薛海燕, 張 磊, 周 妍, 馬 軍, 賀寶元, 孟 毅

(1.陜西科技大學 食品科學與工程學院, 陜西 西安 710021; 2.陜西科技大學 輕工科學與工程學院, 陜西 西安 710021; 3.陜西金牛乳業(yè)有限公司, 陜西 渭南 714000)

0 引言

β-乳球蛋白(β-lactoglobulin,β-Lg)是乳中主要過敏原之一[1],其相對分子量約為18.3 kDa.圖1、圖2為牛、山羊β-Lg三維立體結構,兩者單體都是由162個氨基酸殘基組成的.在pH為5～9時,羊乳的乳球蛋白比牛乳的乳球蛋白少3個負電荷,多一個正電荷殘基,這也說明了二者結構的不同[2].

圖1 牛β-Lg 三維立體結構

圖2 山羊β-Lg 三維立體結構

關于羊乳的研究目前僅局限于羊乳摻入牛乳的檢測方法[3]、羊乳貯存時間[4]與風味影響[5]等.張光艷等[6]研究了不同來源牛乳酪蛋白的過敏原性,結果表明酶法酪蛋白和膠束酪蛋白具有更高的過敏原性.白娜等[7]研究了不同乳樣的過敏免疫原性,表明駝乳的致敏性明顯低于牛乳,且與人乳相似.姜玉池等[8]在牛乳配方乳粉與山羊乳配方乳粉之間比較中,得出結論山羊乳配方乳粉的致敏性較弱,可作為牛乳的替代品,確定了羊乳與牛乳致敏性存在差異.盡管羊乳蛋白和牛乳蛋白組成極為相似,但山羊乳相對于牛乳的致敏性水平的高低還存在爭議,尤其是山羊乳β-Lg的致敏性[9].

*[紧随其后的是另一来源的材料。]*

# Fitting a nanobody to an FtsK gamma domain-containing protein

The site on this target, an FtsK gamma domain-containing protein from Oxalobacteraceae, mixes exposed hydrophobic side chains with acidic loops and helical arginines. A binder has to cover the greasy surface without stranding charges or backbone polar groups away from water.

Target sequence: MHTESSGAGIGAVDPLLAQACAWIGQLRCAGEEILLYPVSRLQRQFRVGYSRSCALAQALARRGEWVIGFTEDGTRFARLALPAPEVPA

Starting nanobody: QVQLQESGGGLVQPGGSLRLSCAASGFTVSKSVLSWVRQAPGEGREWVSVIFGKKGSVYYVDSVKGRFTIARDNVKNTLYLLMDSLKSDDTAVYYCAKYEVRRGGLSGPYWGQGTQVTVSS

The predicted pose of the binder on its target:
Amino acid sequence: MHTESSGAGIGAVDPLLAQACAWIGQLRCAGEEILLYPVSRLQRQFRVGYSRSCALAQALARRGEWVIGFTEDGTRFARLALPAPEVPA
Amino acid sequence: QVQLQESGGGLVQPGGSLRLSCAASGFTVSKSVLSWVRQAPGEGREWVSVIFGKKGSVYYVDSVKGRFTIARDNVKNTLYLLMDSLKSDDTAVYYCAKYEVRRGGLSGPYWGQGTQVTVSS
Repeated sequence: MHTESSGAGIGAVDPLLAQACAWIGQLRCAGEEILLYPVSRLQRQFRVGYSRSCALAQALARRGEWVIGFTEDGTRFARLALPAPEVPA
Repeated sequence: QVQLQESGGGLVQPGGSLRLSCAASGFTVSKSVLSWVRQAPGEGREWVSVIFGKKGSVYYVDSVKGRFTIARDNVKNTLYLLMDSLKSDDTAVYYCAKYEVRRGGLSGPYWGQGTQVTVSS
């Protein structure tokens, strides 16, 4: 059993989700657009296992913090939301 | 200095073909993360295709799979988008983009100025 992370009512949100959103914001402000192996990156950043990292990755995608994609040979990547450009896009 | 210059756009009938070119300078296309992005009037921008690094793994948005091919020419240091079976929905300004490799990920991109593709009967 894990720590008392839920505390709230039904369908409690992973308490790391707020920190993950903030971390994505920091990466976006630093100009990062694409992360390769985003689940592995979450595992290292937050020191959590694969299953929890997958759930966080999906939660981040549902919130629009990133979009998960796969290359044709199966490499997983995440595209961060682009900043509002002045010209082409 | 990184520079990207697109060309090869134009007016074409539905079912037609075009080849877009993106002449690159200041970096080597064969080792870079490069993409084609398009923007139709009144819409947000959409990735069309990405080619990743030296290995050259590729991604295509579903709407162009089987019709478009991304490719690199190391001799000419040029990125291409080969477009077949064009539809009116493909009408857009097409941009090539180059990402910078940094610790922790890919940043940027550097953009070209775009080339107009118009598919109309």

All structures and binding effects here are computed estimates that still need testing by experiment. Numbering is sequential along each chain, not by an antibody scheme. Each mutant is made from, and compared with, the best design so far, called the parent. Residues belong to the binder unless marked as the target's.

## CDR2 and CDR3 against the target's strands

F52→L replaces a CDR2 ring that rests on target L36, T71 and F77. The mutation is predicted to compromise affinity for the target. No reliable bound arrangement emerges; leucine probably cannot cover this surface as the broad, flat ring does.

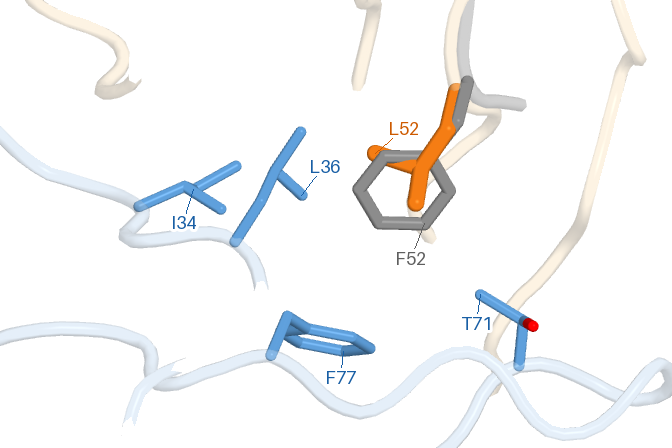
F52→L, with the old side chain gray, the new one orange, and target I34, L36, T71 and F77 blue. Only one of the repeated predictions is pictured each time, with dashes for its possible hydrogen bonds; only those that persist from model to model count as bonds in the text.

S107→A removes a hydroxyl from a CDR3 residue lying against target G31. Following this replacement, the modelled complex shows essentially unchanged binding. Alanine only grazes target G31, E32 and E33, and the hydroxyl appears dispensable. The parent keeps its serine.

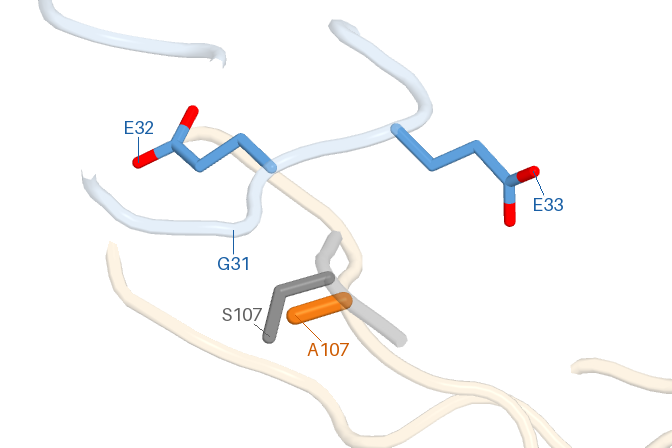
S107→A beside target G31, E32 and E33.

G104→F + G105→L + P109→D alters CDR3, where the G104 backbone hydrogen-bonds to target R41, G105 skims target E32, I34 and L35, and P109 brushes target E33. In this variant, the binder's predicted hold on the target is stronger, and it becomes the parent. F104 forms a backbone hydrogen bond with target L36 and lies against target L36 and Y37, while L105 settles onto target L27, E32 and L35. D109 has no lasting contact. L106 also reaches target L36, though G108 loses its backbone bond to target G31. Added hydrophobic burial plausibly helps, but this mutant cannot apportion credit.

關于食物過敏和耐受的分子機制顯示,免疫細胞分泌的細胞因子IL-2 、IL-4、IL-6、IL-12等參與耐受和過敏的網(wǎng)絡調節(jié)[10].作為免疫系統(tǒng)中細胞與細胞間相互作用的信號分子,在免疫應答、免疫調節(jié)和炎癥反應中能夠發(fā)揮多種生物學效應.因此白介素類細胞因子能反映免疫反應性的高低.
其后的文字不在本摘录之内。